## YOUR GOAL
Please retype the records below exactly as they appear, leaving out every picture.

## INPUT RECORDS
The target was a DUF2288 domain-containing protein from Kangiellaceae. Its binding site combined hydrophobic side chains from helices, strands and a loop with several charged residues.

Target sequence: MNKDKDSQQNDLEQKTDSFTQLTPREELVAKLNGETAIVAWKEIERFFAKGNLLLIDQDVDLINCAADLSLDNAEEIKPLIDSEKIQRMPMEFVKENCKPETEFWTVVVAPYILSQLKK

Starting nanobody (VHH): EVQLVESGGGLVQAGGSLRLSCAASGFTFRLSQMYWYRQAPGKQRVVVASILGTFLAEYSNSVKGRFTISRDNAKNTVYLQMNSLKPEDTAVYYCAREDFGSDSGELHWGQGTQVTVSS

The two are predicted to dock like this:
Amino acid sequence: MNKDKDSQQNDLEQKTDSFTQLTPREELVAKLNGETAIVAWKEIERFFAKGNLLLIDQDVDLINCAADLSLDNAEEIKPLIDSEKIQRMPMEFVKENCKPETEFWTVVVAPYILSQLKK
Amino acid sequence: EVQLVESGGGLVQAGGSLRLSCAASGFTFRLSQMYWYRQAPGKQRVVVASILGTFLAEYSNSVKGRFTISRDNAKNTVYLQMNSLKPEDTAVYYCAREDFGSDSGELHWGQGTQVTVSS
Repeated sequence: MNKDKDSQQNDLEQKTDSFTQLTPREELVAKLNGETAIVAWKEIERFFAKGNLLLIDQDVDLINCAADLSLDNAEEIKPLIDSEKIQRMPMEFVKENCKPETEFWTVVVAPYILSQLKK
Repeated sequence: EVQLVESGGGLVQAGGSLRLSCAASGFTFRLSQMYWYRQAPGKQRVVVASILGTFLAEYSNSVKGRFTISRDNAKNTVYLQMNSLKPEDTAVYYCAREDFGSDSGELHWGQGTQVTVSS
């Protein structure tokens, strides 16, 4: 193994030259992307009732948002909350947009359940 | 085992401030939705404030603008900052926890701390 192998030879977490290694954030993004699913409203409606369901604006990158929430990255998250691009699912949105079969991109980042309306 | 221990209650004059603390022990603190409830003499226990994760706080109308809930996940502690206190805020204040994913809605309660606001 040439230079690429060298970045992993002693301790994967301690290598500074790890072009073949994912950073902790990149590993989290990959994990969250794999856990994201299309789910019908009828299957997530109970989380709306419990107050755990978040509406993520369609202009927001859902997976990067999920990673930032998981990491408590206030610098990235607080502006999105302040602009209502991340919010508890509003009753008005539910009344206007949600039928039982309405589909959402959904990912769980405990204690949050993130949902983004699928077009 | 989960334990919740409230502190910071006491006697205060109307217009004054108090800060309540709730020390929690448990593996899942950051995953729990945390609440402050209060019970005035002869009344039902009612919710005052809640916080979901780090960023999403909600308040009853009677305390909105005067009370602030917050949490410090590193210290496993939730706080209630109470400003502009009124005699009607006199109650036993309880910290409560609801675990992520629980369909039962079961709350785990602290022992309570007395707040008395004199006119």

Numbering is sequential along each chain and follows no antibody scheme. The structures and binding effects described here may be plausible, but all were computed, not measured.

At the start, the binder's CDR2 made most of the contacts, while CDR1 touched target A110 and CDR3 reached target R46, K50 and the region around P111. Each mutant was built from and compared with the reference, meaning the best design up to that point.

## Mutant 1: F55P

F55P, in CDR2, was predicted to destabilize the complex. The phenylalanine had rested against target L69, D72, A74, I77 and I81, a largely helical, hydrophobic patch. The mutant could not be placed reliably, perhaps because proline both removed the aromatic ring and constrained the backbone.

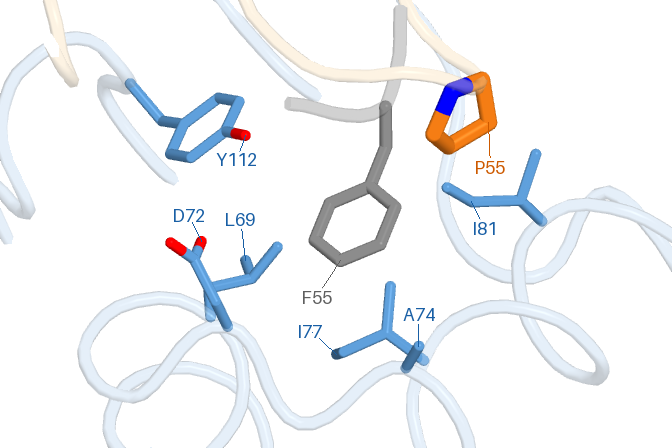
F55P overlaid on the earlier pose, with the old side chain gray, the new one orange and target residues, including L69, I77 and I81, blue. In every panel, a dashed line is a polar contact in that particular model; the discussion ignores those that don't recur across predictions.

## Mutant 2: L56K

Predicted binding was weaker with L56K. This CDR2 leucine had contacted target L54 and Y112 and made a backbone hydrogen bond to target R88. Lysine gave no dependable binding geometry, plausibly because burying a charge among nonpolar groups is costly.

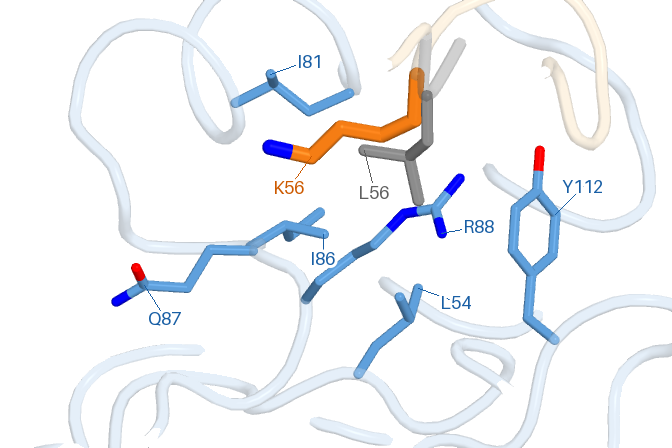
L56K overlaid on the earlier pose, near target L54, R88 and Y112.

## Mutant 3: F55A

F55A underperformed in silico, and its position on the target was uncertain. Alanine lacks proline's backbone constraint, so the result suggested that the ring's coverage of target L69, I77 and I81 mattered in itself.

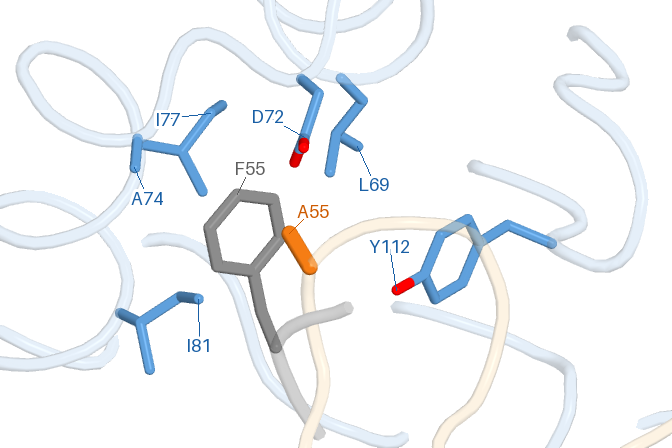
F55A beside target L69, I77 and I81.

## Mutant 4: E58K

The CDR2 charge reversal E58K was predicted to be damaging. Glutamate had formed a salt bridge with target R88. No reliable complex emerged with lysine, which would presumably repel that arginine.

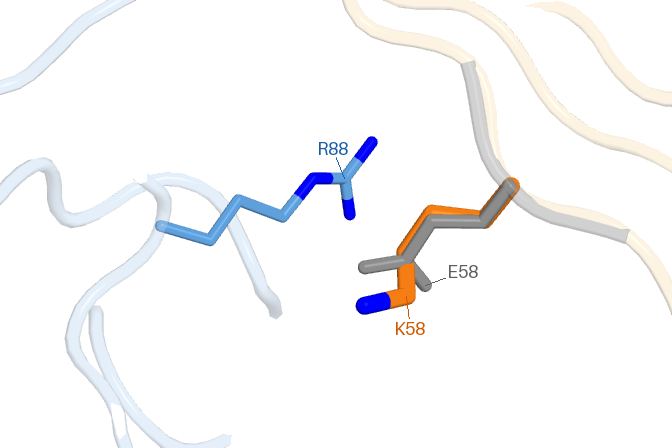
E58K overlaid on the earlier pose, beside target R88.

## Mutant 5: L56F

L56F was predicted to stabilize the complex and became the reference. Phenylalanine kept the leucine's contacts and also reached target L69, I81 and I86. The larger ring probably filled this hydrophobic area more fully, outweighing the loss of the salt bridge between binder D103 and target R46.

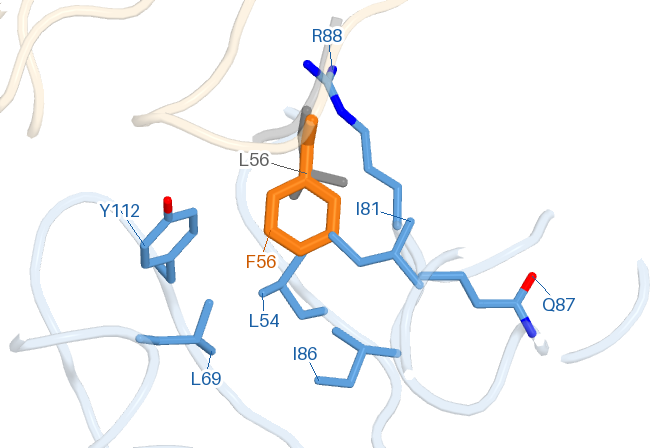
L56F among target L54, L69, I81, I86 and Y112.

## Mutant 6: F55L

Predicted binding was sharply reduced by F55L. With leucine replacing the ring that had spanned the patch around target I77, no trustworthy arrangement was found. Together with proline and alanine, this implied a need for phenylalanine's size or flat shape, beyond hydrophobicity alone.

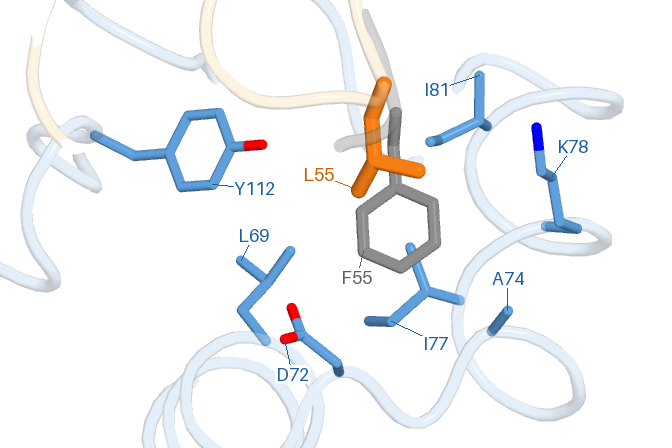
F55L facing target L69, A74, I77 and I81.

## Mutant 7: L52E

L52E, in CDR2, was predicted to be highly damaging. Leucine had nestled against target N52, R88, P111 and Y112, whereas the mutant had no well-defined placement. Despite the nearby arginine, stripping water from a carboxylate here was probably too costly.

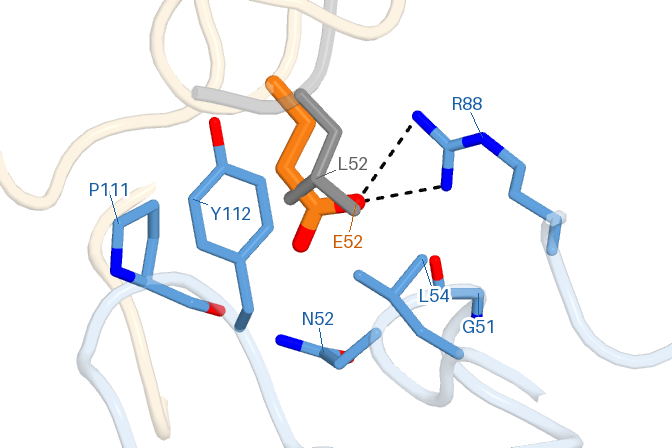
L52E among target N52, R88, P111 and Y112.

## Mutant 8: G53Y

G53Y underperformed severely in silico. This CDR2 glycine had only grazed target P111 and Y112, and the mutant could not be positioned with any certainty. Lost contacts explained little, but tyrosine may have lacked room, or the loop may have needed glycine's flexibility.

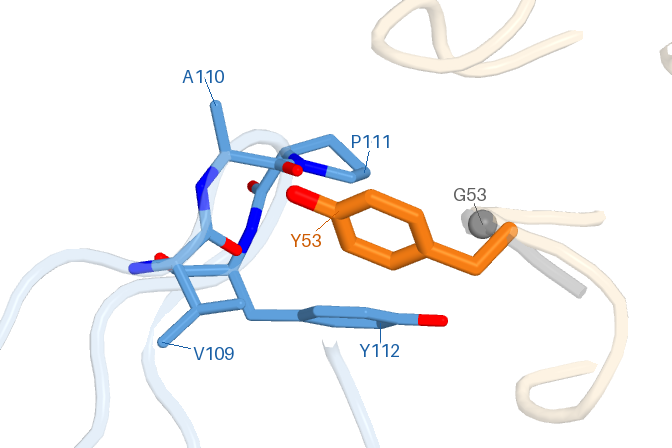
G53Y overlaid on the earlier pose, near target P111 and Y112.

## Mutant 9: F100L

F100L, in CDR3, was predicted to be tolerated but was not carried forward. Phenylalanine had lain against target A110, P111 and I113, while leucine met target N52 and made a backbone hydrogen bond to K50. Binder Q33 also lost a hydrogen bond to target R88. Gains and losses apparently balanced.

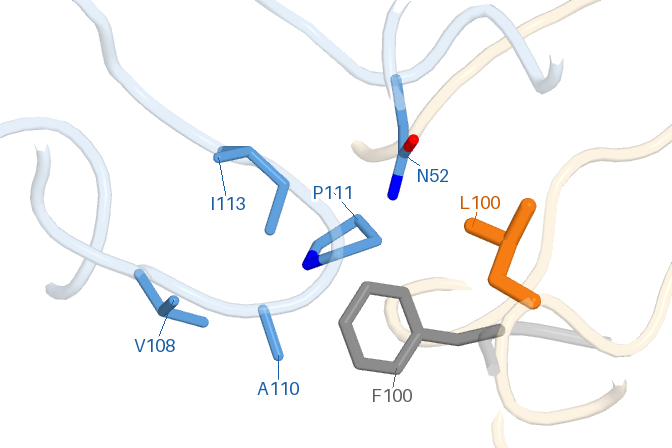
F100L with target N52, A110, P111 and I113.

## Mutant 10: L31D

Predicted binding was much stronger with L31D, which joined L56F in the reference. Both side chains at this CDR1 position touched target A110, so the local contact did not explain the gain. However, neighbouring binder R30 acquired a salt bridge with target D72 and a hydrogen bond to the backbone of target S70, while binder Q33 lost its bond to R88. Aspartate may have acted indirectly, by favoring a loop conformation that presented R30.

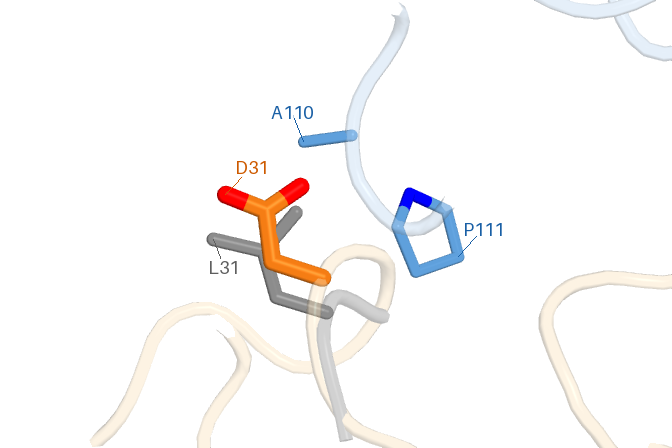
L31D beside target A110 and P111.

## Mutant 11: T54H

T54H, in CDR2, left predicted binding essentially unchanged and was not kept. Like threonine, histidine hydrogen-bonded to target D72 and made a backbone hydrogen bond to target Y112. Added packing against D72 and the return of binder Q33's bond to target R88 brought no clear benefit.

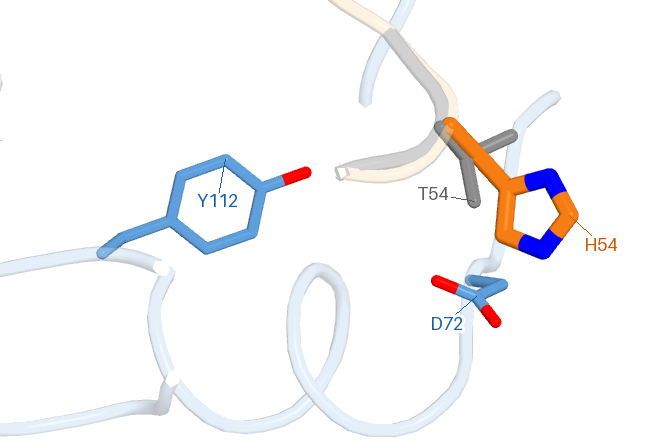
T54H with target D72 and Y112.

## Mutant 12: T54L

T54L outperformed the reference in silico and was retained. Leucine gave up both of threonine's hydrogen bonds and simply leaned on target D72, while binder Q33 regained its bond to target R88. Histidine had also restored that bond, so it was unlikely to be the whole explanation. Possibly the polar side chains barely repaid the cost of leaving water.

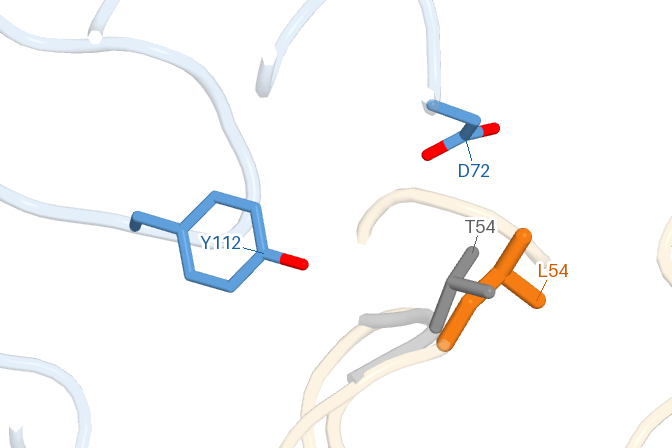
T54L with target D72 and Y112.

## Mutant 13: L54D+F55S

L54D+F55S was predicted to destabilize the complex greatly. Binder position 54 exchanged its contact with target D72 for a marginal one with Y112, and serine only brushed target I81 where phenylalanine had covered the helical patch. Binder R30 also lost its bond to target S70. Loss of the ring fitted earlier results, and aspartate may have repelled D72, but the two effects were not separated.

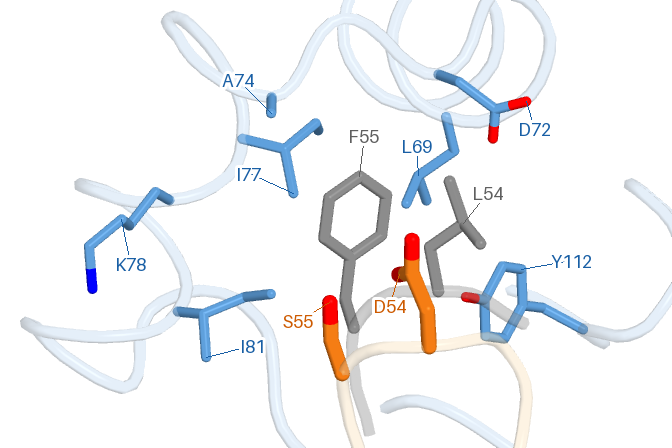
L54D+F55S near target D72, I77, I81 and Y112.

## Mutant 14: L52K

## ANSWER TO THIS TASK
The target was a DUF2288 domain-containing protein from Kangiellaceae. Its binding site combined hydrophobic side chains from helices, strands and a loop with several charged residues.

Target sequence: MNKDKDSQQNDLEQKTDSFTQLTPREELVAKLNGETAIVAWKEIERFFAKGNLLLIDQDVDLINCAADLSLDNAEEIKPLIDSEKIQRMPMEFVKENCKPETEFWTVVVAPYILSQLKK

Starting nanobody (VHH): EVQLVESGGGLVQAGGSLRLSCAASGFTFRLSQMYWYRQAPGKQRVVVASILGTFLAEYSNSVKGRFTISRDNAKNTVYLQMNSLKPEDTAVYYCAREDFGSDSGELHWGQGTQVTVSS

The two are predicted to dock like this:
Amino acid sequence: MNKDKDSQQNDLEQKTDSFTQLTPREELVAKLNGETAIVAWKEIERFFAKGNLLLIDQDVDLINCAADLSLDNAEEIKPLIDSEKIQRMPMEFVKENCKPETEFWTVVVAPYILSQLKK
Amino acid sequence: EVQLVESGGGLVQAGGSLRLSCAASGFTFRLSQMYWYRQAPGKQRVVVASILGTFLAEYSNSVKGRFTISRDNAKNTVYLQMNSLKPEDTAVYYCAREDFGSDSGELHWGQGTQVTVSS
Repeated sequence: MNKDKDSQQNDLEQKTDSFTQLTPREELVAKLNGETAIVAWKEIERFFAKGNLLLIDQDVDLINCAADLSLDNAEEIKPLIDSEKIQRMPMEFVKENCKPETEFWTVVVAPYILSQLKK
Repeated sequence: EVQLVESGGGLVQAGGSLRLSCAASGFTFRLSQMYWYRQAPGKQRVVVASILGTFLAEYSNSVKGRFTISRDNAKNTVYLQMNSLKPEDTAVYYCAREDFGSDSGELHWGQGTQVTVSS
């Protein structure tokens, strides 16, 4: 193994030259992307009732948002909350947009359940 | 085992401030939705404030603008900052926890701390 192998030879977490290694954030993004699913409203409606369901604006990158929430990255998250691009699912949105079969991109980042309306 | 221990209650004059603390022990603190409830003499226990994760706080109308809930996940502690206190805020204040994913809605309660606001 040439230079690429060298970045992993002693301790994967301690290598500074790890072009073949994912950073902790990149590993989290990959994990969250794999856990994201299309789910019908009828299957997530109970989380709306419990107050755990978040509406993520369609202009927001859902997976990067999920990673930032998981990491408590206030610098990235607080502006999105302040602009209502991340919010508890509003009753008005539910009344206007949600039928039982309405589909959402959904990912769980405990204690949050993130949902983004699928077009 | 989960334990919740409230502190910071006491006697205060109307217009004054108090800060309540709730020390929690448990593996899942950051995953729990945390609440402050209060019970005035002869009344039902009612919710005052809640916080979901780090960023999403909600308040009853009677305390909105005067009370602030917050949490410090590193210290496993939730706080209630109470400003502009009124005699009607006199109650036993309880910290409560609801675990992520629980369909039962079961709350785990602290022992309570007395707040008395004199006119």

Numbering is sequential along each chain and follows no antibody scheme. The structures and binding effects described here may be plausible, but all were computed, not measured.

At the start, the binder's CDR2 made most of the contacts, while CDR1 touched target A110 and CDR3 reached target R46, K50 and the region around P111. Each mutant was built from and compared with the reference, meaning the best design up to that point.

## Mutant 1: F55P

F55P, in CDR2, was predicted to destabilize the complex. The phenylalanine had rested against target L69, D72, A74, I77 and I81, a largely helical, hydrophobic patch. The mutant could not be placed reliably, perhaps because proline both removed the aromatic ring and constrained the backbone.

F55P overlaid on the earlier pose, with the old side chain gray, the new one orange and target residues, including L69, I77 and I81, blue. In every panel, a dashed line is a polar contact in that particular model; the discussion ignores those that don't recur across predictions.

## Mutant 2: L56K

Predicted binding was weaker with L56K. This CDR2 leucine had contacted target L54 and Y112 and made a backbone hydrogen bond to target R88. Lysine gave no dependable binding geometry, plausibly because burying a charge among nonpolar groups is costly.

L56K overlaid on the earlier pose, near target L54, R88 and Y112.

## Mutant 3: F55A

F55A underperformed in silico, and its position on the target was uncertain. Alanine lacks proline's backbone constraint, so the result suggested that the ring's coverage of target L69, I77 and I81 mattered in itself.

F55A beside target L69, I77 and I81.

## Mutant 4: E58K

The CDR2 charge reversal E58K was predicted to be damaging. Glutamate had formed a salt bridge with target R88. No reliable complex emerged with lysine, which would presumably repel that arginine.

E58K overlaid on the earlier pose, beside target R88.

## Mutant 5: L56F

L56F was predicted to stabilize the complex and became the reference. Phenylalanine kept the leucine's contacts and also reached target L69, I81 and I86. The larger ring probably filled this hydrophobic area more fully, outweighing the loss of the salt bridge between binder D103 and target R46.

L56F among target L54, L69, I81, I86 and Y112.

## Mutant 6: F55L

Predicted binding was sharply reduced by F55L. With leucine replacing the ring that had spanned the patch around target I77, no trustworthy arrangement was found. Together with proline and alanine, this implied a need for phenylalanine's size or flat shape, beyond hydrophobicity alone.

F55L facing target L69, A74, I77 and I81.

## Mutant 7: L52E

L52E, in CDR2, was predicted to be highly damaging. Leucine had nestled against target N52, R88, P111 and Y112, whereas the mutant had no well-defined placement. Despite the nearby arginine, stripping water from a carboxylate here was probably too costly.

L52E among target N52, R88, P111 and Y112.

## Mutant 8: G53Y

G53Y underperformed severely in silico. This CDR2 glycine had only grazed target P111 and Y112, and the mutant could not be positioned with any certainty. Lost contacts explained little, but tyrosine may have lacked room, or the loop may have needed glycine's flexibility.

G53Y overlaid on the earlier pose, near target P111 and Y112.

## Mutant 9: F100L

F100L, in CDR3, was predicted to be tolerated but was not carried forward. Phenylalanine had lain against target A110, P111 and I113, while leucine met target N52 and made a backbone hydrogen bond to K50. Binder Q33 also lost a hydrogen bond to target R88. Gains and losses apparently balanced.

F100L with target N52, A110, P111 and I113.

## Mutant 10: L31D

Predicted binding was much stronger with L31D, which joined L56F in the reference. Both side chains at this CDR1 position touched target A110, so the local contact did not explain the gain. However, neighbouring binder R30 acquired a salt bridge with target D72 and a hydrogen bond to the backbone of target S70, while binder Q33 lost its bond to R88. Aspartate may have acted indirectly, by favoring a loop conformation that presented R30.

L31D beside target A110 and P111.

## Mutant 11: T54H

T54H, in CDR2, left predicted binding essentially unchanged and was not kept. Like threonine, histidine hydrogen-bonded to target D72 and made a backbone hydrogen bond to target Y112. Added packing against D72 and the return of binder Q33's bond to target R88 brought no clear benefit.

T54H with target D72 and Y112.

## Mutant 12: T54L

T54L outperformed the reference in silico and was retained. Leucine gave up both of threonine's hydrogen bonds and simply leaned on target D72, while binder Q33 regained its bond to target R88. Histidine had also restored that bond, so it was unlikely to be the whole explanation. Possibly the polar side chains barely repaid the cost of leaving water.

T54L with target D72 and Y112.

## Mutant 13: L54D+F55S

L54D+F55S was predicted to destabilize the complex greatly. Binder position 54 exchanged its contact with target D72 for a marginal one with Y112, and serine only brushed target I81 where phenylalanine had covered the helical patch. Binder R30 also lost its bond to target S70. Loss of the ring fitted earlier results, and aspartate may have repelled D72, but the two effects were not separated.

L54D+F55S near target D72, I77, I81 and Y112.

## Mutant 14: L52K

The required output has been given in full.